Fuel Prices Are Only the Beginning: Iran Conflict Could Impact More Than Gas

The escalation of the Iran conflict has triggered a notable surge in oil and gas prices, drawing widespread attention from financial markets and everyday consumers. However, this is merely the surface of a broader economic ripple effect that extends to other essentials. As oil prices climb, transportation costs for goods worldwide have already risen, and this trend is likely to persist if the conflict continues.

Transportation Costs and Fuel Surcharges

Higher oil prices directly influence shipping rates, as diesel is a primary driver of freight costs. For example, FedEx Ground now applies a 21.5% fuel surcharge for home deliveries when diesel prices reach $3.55 per gallon. As of March 9, diesel prices stood at $4.86 per gallon, marking a $1 increase from the previous week, according to the US Energy Information Administration. This means a 24.75% surcharge will take effect in the coming week.

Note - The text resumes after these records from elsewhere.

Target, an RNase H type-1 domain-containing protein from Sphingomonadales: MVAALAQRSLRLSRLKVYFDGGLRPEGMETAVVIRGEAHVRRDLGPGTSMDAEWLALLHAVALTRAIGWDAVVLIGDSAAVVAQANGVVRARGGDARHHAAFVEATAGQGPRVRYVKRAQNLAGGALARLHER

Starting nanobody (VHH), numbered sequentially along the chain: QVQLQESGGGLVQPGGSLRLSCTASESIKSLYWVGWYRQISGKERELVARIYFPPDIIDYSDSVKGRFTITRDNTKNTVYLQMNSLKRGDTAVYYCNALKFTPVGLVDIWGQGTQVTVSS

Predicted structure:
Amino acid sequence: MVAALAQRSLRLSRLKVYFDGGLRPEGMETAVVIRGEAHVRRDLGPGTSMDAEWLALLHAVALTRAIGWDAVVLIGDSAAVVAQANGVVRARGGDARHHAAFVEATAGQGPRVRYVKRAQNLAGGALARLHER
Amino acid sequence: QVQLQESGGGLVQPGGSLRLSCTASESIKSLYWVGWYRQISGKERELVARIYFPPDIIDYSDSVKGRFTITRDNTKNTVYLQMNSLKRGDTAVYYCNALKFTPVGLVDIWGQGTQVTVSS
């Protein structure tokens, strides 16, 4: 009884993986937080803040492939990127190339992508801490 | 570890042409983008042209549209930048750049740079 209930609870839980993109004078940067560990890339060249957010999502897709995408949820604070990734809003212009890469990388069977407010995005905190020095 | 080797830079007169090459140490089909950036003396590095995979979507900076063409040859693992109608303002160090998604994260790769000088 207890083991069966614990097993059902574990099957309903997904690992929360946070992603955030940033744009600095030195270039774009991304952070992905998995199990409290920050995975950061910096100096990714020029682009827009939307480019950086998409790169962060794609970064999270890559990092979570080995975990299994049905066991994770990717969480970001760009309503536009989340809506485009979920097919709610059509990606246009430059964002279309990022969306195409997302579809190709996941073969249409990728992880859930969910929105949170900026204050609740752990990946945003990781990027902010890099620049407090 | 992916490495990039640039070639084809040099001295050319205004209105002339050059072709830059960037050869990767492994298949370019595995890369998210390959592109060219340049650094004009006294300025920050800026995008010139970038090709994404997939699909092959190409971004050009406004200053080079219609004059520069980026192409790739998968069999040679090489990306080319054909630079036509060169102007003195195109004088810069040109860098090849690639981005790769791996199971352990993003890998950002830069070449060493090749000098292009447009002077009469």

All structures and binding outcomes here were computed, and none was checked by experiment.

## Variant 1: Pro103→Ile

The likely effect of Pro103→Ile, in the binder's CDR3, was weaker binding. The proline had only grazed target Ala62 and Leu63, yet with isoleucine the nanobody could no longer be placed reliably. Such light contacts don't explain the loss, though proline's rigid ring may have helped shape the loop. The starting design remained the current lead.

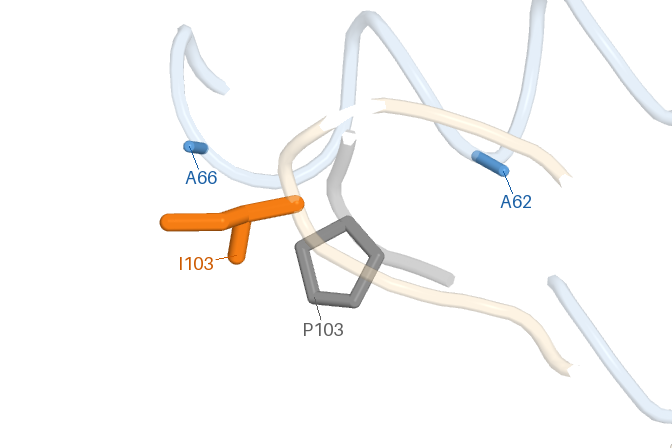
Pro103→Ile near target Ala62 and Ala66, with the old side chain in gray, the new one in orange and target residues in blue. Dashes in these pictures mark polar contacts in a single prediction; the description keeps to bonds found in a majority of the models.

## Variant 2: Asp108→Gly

“If these elevated oil prices remain for an extended period, you’ll witness a lasting cost shock,” explained Brian Bethune, an economics professor at Boston College.

Consumer Impact in Grocery Stores

Supermarkets may be the first retail sector to feel the strain of higher fuel costs, particularly in perishable categories like produce, meat, and dairy. Deborah Weinswig, CEO of Coresight Research, noted that goods with shorter shelf life are harder to stockpile, making them more susceptible to price hikes. In contrast, non-perishable items might see delayed price adjustments.

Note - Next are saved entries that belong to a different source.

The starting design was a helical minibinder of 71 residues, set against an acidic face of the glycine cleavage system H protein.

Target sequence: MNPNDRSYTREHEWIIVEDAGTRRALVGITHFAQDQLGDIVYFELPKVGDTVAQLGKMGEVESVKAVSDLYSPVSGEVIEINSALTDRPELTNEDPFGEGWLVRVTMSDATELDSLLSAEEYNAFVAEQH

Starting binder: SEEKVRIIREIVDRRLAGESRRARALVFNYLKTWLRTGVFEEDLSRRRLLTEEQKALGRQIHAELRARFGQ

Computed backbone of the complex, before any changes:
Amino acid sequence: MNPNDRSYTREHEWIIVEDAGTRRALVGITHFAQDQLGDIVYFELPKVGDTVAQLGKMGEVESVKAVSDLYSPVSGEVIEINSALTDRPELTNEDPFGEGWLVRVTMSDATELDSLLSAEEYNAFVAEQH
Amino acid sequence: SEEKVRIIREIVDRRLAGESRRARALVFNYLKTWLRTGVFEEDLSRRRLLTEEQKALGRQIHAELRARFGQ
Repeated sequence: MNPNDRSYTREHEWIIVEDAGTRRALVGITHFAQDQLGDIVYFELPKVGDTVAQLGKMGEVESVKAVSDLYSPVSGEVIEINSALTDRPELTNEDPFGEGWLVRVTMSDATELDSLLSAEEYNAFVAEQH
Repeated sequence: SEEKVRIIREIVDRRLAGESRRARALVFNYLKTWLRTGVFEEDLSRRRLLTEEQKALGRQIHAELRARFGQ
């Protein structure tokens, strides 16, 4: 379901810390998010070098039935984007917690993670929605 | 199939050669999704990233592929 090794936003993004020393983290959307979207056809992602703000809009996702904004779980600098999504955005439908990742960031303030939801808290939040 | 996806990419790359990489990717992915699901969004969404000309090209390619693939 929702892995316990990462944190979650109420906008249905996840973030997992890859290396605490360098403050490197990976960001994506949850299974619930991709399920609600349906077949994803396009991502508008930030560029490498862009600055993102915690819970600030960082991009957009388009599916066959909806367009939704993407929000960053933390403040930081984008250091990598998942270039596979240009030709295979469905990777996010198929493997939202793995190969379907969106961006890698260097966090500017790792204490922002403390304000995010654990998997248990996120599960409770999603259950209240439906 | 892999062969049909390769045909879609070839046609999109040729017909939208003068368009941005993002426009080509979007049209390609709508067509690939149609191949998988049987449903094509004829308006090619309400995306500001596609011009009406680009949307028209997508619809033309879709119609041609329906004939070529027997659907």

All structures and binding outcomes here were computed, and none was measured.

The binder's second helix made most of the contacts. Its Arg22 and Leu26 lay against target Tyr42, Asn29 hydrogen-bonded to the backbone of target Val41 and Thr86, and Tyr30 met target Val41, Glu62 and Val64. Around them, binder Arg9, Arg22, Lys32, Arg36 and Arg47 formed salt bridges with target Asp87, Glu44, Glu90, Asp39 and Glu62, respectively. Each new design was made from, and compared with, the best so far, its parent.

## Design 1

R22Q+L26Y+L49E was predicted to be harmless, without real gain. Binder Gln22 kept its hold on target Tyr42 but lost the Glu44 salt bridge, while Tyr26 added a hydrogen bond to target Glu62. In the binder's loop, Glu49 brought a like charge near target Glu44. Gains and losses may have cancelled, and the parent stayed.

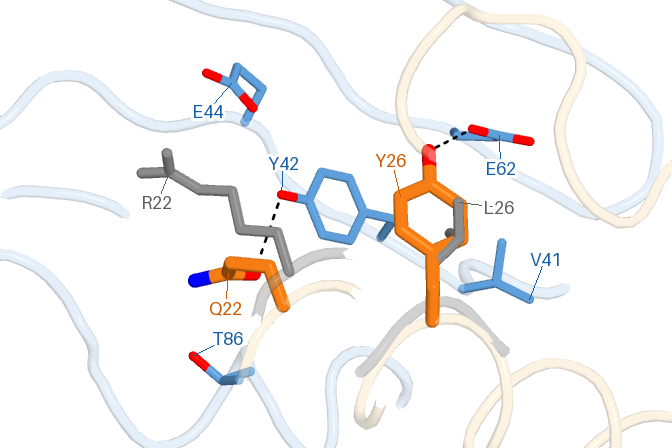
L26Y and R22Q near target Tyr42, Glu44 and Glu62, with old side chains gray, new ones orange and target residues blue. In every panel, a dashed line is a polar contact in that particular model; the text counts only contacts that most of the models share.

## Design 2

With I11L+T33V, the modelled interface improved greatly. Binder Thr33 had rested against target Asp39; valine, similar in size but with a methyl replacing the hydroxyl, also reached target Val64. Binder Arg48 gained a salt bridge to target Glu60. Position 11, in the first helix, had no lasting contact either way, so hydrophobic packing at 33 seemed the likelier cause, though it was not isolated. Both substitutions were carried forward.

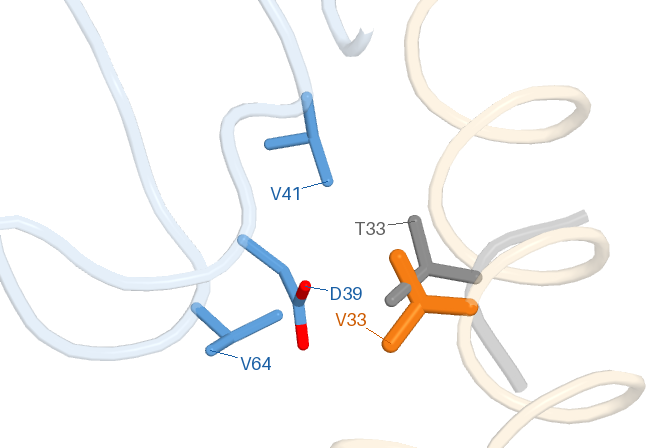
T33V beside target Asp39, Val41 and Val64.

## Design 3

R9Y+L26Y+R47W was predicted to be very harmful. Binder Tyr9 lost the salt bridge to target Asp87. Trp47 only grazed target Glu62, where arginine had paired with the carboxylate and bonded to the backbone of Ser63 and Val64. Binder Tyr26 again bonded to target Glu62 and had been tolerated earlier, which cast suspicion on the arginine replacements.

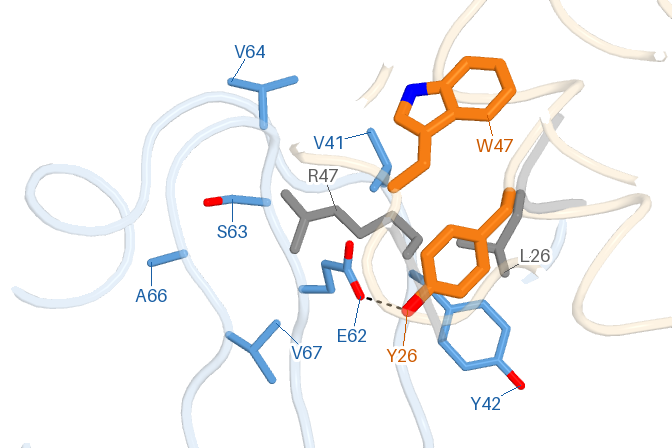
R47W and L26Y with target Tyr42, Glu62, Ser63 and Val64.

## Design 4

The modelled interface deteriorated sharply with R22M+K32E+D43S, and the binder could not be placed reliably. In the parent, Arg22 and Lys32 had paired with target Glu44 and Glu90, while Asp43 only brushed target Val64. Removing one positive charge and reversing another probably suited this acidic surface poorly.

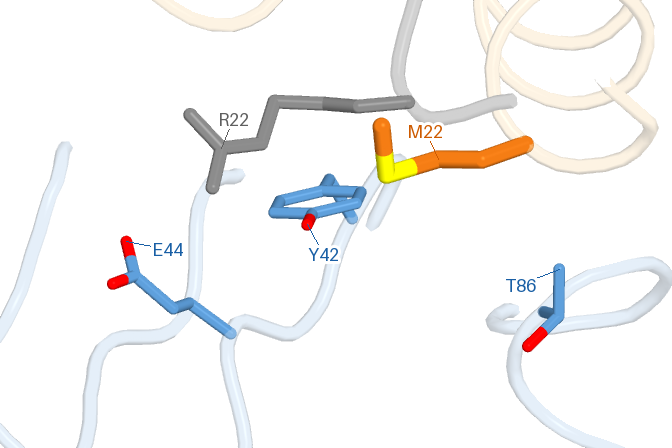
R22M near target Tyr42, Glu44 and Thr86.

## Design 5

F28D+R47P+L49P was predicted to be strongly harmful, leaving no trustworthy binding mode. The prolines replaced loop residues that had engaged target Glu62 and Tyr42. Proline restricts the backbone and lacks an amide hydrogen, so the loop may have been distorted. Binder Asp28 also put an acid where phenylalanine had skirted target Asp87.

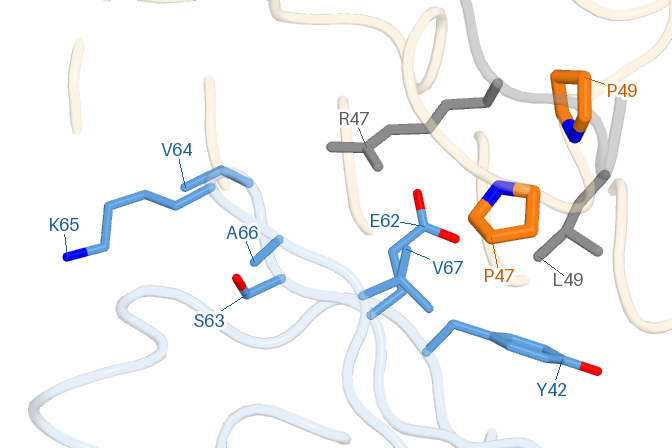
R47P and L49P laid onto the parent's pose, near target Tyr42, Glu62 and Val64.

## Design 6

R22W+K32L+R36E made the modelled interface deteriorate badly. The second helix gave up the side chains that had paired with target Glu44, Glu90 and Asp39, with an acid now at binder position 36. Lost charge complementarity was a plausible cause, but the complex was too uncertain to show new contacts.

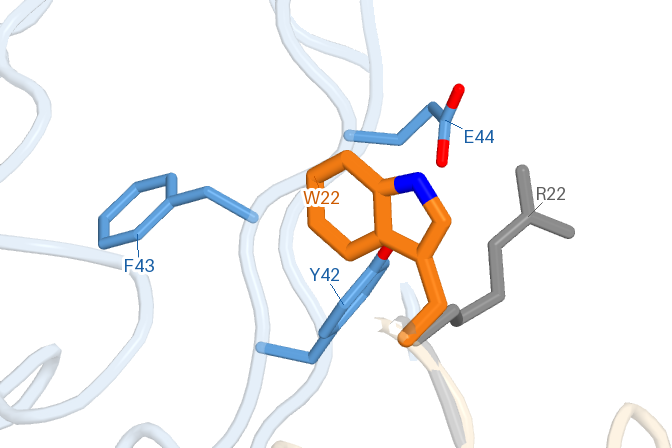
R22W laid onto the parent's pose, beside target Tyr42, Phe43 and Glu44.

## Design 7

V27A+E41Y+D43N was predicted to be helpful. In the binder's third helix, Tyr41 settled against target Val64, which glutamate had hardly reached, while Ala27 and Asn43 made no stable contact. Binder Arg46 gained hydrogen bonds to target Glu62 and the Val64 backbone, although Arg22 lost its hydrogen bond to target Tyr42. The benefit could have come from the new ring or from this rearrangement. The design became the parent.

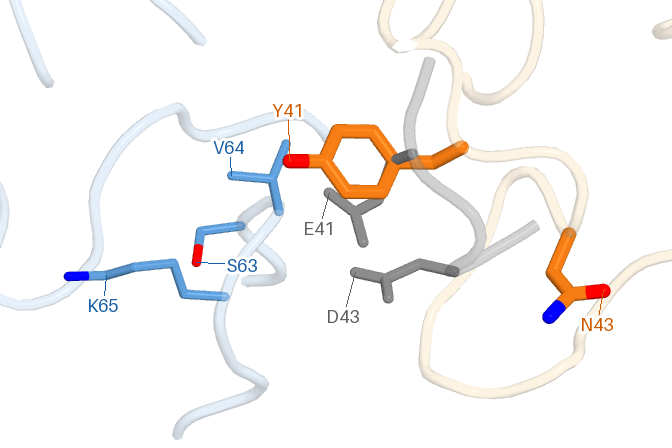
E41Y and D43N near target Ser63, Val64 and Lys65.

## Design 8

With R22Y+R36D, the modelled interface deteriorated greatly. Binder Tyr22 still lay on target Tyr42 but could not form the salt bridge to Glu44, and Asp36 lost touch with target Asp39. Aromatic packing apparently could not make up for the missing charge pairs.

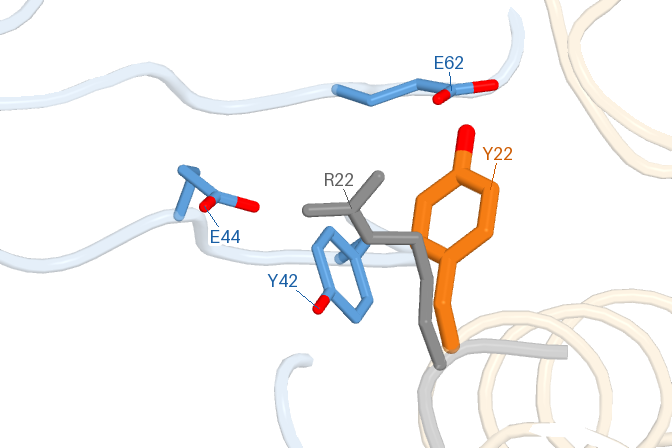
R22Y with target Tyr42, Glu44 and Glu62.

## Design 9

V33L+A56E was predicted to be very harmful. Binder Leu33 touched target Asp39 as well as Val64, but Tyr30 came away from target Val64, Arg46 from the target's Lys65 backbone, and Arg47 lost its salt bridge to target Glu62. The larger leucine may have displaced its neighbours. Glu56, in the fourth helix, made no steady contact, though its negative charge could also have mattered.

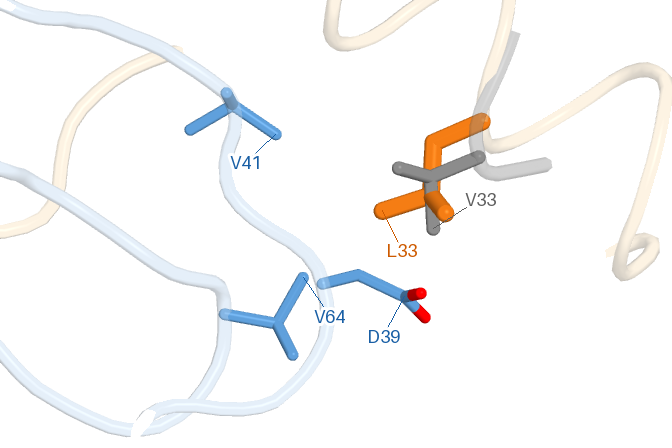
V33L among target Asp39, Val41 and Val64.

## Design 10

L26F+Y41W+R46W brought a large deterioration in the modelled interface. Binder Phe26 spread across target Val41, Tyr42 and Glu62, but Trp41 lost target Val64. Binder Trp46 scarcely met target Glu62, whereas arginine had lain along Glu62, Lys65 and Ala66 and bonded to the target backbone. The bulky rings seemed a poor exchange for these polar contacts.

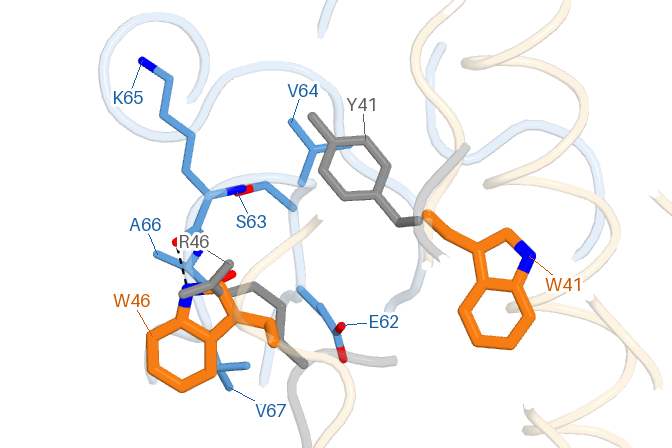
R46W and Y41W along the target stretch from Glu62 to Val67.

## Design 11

“The less shelf-stable a product, the greater the risk of price spikes,” said Weinswig.

Business Adaptation and Past Inflation Trends

Businesses have already adjusted to previous tariff hikes under Trump, leading to inventory stockpiling. This strategy may cushion some impacts from rising fuel costs, but it could also limit their ability to pass on expenses to consumers. A similar scenario unfolded during the 2022 Russia-Ukraine conflict, where oil prices spiked and intensified inflation. At that time, companies often reduced product sizes while maintaining prices, a tactic known as shrinkflation.

“There’s no free lunch. It’s going to show up somewhere,” Bethune told CNN.